Kelsey Graham by Kelsey Graham

Hunger is the body’s signal indicating the biological need for food, but most of us often eat for reasons that reflect other forms of hunger. Have you ever walked into a movie theatre and ordered a large popcorn, even though you’re still full from lunch? Or soothed a broken heart with a tub of rocky road?

Many things, beyond a physical need for fuel, can present as an urge to eat. Understanding the complex nature of hunger and appetite can help you differentiate between when you’re truly hungry and when your hunger signals may reflect other needs.

Physical Hunger

Physical hunger manifests through various bodily signals: a growling or cavernous stomach, weakness, headaches, trouble concentrating and even a depressed or grumpy mood. Understanding and responding to these signs is crucial. When physical hunger is ignored, the body ignites complex biological mechanisms that can spur increased hunger and eating over time.

When hunger is ignored, the body will:

  • Increase the levels of neuropeptide Y, a brain chemical that encourages food (specifically carbohydrate) consumption.
  • Increase the production of ghrelin, a hormone that increases hunger.
  • Decrease the production of leptin, a hormone that enhances satiety.

Clearly, ignoring physical hunger is not a sound strategy for long-term health. Other factors that alter physical hunger include lack of sleep, high stress levels and consuming a low-nutrient diet.

Learn to Listen

Rather than trying to work against your hunger, learn to work with it. Start by becoming mindful of your body’s hunger-indicating signals and practice responding to those signals regularly. Check in with your hunger periodically and take note of your personal indicators suggesting that it’s time to eat. If you find yourself constantly hungry, consider upping your consumption of whole, nutrient-dense foods and make sleep and stress management top priorities.

Emotional Hunger

Emotions often present as a desire to eat. Sadness, loneliness, anxiety and boredom ignite strong feelings that can result in sensations of hunger. Using food as an occasional mood-booster or in a celebratory manner isn’t unusual or unhealthy. However, regularly turning to food to soothe uncomfortable emotions can lead to disordered eating and worsened emotional health.
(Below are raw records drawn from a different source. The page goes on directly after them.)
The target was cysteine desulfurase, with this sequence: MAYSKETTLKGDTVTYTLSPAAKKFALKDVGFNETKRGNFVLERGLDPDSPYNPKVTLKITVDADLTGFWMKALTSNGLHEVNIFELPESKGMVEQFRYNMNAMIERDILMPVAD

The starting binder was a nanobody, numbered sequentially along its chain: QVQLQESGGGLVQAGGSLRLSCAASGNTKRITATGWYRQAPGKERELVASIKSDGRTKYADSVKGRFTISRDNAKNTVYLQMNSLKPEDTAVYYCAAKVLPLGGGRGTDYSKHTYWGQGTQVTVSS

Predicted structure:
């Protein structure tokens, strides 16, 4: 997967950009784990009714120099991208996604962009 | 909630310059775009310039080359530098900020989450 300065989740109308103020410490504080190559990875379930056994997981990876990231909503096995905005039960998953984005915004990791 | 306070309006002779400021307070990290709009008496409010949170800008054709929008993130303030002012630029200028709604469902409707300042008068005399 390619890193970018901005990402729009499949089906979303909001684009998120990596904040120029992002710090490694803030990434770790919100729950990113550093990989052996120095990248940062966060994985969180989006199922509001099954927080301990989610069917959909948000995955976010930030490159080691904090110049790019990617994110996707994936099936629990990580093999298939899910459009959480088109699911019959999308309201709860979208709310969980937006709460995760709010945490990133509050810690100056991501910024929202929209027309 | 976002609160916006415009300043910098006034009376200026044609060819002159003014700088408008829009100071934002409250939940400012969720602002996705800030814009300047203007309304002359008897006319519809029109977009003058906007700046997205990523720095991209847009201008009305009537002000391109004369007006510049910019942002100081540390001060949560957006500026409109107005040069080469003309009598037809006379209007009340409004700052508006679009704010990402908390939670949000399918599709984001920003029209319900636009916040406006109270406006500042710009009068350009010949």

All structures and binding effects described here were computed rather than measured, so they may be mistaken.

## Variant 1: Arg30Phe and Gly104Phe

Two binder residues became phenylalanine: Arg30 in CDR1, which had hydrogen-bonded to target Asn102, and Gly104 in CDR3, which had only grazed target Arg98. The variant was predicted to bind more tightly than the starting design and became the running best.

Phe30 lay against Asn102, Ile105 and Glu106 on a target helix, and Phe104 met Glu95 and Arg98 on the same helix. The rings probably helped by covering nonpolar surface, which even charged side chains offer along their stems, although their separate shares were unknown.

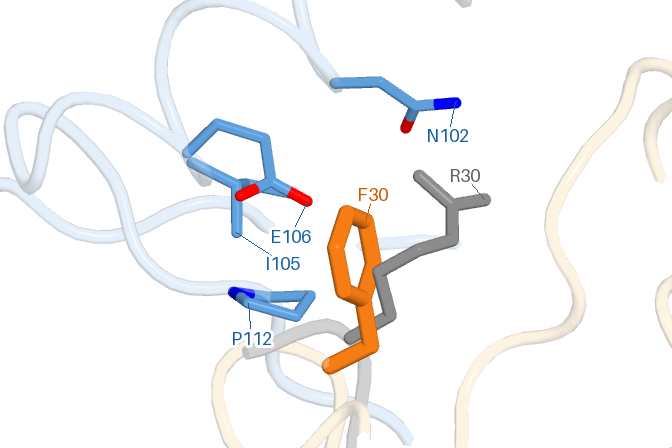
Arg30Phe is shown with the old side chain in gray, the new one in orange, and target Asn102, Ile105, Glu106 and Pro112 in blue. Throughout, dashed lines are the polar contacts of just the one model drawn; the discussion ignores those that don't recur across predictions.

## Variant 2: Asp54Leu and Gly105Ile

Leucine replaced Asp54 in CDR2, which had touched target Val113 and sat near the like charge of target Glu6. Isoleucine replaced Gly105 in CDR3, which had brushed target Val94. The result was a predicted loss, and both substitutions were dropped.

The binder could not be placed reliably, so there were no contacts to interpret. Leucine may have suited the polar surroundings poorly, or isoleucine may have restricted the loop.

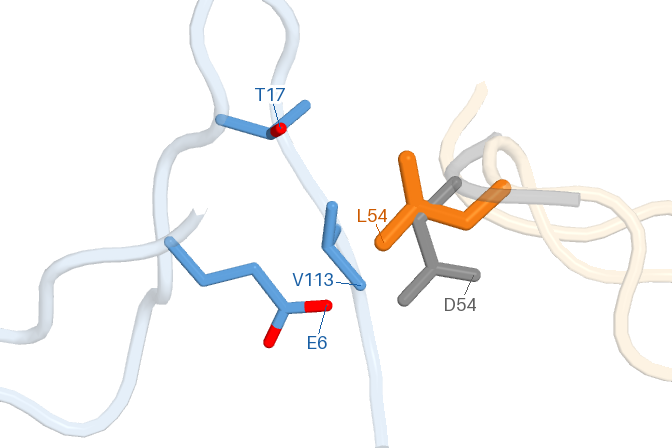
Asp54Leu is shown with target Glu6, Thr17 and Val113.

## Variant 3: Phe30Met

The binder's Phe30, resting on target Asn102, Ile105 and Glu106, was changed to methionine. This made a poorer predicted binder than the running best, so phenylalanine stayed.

A restrictive relationship with food can also cause altered hunger sensations. Those who label foods as “good” or “bad” are more likely to binge when they inevitably allow themselves to eat a restricted food. This is known as the “last supper phenomenon,” wherein people convince themselves that this is the last time they will have a certain food before cutting it out, and in doing so, feel compelled to eat a great deal.

Manage your Emotions

Before eating, take a moment to tune into your thoughts, feelings and physical sensations. If you don’t notice physical hunger signals, and instead find intense or uncomfortable emotions, it may be a sign that you’re using food to cope. When reaching for a snack, ask yourself, “Am I physically hungry?” If the answer is no, try checking in for uncomfortable emotions or unmet needs, and try to find another way to soothe them before turning to food.  

Emotional eating can be challenging to overcome. If you think you may be struggling, consider seeking professional support from a mental health counselor or registered dietician.

Situational Hunger

Your surroundings have a huge impact on what and how much you eat. Extra-large restaurant servings, constant food advertisements, and your home and workplace can all influence your appetite.  
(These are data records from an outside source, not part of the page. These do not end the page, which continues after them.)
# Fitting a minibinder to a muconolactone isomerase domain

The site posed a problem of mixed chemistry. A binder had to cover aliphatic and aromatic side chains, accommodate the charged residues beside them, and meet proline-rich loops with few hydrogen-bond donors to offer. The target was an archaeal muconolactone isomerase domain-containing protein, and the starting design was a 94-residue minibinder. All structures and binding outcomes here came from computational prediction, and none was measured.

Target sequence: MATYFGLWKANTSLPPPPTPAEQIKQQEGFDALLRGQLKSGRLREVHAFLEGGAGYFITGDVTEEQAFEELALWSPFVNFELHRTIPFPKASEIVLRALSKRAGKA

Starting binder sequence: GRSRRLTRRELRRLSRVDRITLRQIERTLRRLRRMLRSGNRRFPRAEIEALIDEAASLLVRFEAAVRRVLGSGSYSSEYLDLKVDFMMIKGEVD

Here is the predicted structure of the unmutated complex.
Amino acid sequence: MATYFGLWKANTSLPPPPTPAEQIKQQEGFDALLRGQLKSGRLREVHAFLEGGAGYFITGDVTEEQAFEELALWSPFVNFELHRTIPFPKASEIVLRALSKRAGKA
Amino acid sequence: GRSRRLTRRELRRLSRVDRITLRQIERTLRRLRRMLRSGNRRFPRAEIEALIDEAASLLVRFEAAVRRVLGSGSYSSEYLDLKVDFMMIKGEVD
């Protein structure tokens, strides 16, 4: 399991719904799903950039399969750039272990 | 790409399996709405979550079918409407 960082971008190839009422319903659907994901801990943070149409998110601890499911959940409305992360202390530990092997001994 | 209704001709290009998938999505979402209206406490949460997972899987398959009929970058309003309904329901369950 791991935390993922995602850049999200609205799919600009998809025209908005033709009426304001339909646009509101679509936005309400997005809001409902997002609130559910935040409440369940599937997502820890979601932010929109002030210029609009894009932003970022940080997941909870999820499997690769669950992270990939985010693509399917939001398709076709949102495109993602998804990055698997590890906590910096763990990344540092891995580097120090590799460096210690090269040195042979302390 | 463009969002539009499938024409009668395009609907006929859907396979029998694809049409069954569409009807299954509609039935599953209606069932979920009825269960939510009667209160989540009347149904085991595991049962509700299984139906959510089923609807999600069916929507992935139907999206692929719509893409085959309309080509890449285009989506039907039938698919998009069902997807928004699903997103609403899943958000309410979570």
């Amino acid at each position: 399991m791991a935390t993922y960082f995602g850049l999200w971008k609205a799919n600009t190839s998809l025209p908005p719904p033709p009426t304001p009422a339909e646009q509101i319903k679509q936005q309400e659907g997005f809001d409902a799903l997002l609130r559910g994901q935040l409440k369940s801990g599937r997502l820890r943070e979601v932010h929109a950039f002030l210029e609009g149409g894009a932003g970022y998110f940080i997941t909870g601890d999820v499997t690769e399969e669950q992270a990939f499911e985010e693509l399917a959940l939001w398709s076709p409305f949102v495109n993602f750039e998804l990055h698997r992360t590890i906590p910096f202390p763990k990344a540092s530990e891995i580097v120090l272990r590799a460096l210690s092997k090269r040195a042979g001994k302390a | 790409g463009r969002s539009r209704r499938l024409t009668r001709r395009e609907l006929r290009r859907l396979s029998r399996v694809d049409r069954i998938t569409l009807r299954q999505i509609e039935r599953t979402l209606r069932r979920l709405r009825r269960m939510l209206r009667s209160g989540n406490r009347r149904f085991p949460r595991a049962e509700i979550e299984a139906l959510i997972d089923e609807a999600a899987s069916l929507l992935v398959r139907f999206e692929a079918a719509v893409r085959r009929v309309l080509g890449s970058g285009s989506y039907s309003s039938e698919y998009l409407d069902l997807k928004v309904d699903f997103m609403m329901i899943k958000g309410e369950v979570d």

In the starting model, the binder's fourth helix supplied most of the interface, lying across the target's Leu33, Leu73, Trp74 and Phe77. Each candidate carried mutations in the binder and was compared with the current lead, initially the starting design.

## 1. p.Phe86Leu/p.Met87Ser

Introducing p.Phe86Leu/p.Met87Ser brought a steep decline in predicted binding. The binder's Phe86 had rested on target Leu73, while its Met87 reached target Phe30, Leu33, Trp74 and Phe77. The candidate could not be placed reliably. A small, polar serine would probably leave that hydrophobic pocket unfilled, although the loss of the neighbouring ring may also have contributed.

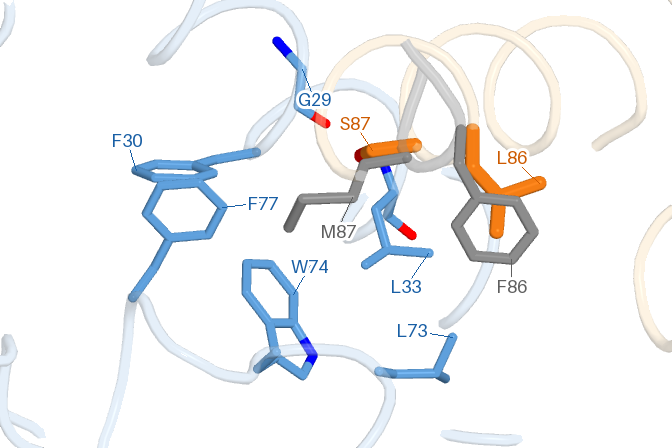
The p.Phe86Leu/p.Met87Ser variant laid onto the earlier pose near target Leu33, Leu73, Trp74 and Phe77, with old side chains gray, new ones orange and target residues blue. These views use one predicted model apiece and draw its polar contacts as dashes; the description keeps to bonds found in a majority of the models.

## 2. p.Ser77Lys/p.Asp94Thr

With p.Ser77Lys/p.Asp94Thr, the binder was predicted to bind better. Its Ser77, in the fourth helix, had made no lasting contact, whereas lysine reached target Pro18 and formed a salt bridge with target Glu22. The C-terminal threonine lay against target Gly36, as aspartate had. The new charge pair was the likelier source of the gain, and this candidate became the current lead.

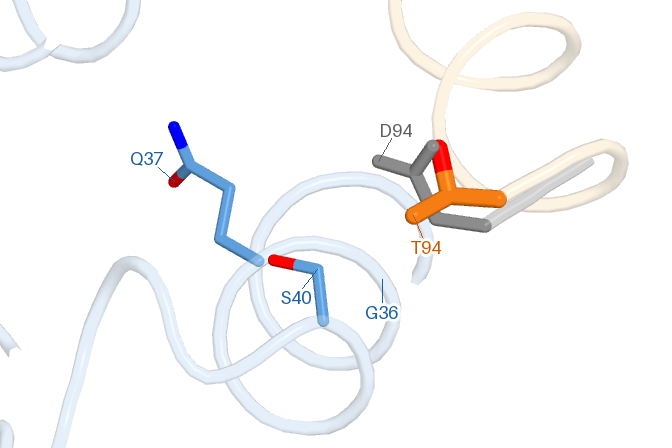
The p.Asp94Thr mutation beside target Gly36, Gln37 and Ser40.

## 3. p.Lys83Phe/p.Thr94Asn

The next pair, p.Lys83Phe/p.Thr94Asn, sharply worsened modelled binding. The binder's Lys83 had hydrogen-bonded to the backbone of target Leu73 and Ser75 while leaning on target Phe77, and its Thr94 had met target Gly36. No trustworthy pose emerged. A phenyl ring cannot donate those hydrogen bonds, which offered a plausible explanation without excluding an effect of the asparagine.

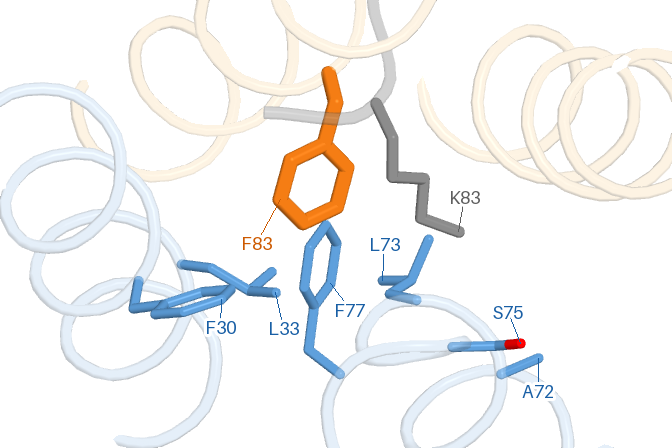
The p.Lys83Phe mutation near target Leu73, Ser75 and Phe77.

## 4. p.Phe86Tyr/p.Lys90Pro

Researchers at the Cornell Food and Brand Lab, which looks into the environmental influence on eating behavior, have made some major findings:

  • People in messy kitchens will eat more than their clean-kitchen counterparts.
  • Junk food kept on the counter can lead to overconsumption. Individuals who keep soda or cereal on their counters weigh 20 to 26 pounds more than those who don’t. The good news? Those with fruit bowls on their counters weigh an average of 13 pounds less.
  • Elementary school students will eat more fruit when it’s cut up than when it’s served whole.
  • People will naturally eat less when portioning out servings than when eating straight from a box or bag.

Create a Habitat for Success

These key findings illustrate a major point: Your surroundings play a large role in shaping your eating decisions. To make the most of your environment, the Food and Brand Lab recommends the CAN approach: Make healthy foods convenient, attractive and normal. This can include decluttering your kitchen, prewashing and slicing produce, batch cooking healthy meals on the weekends, or replacing unhealthy snacks with better on-the-go options in the office and home.


While hunger is a biological need, it often suggests much more. To better understand your own hunger, take a deeper look at your relationship with food and the physical, emotional and environmental factors that may impact your desire to eat.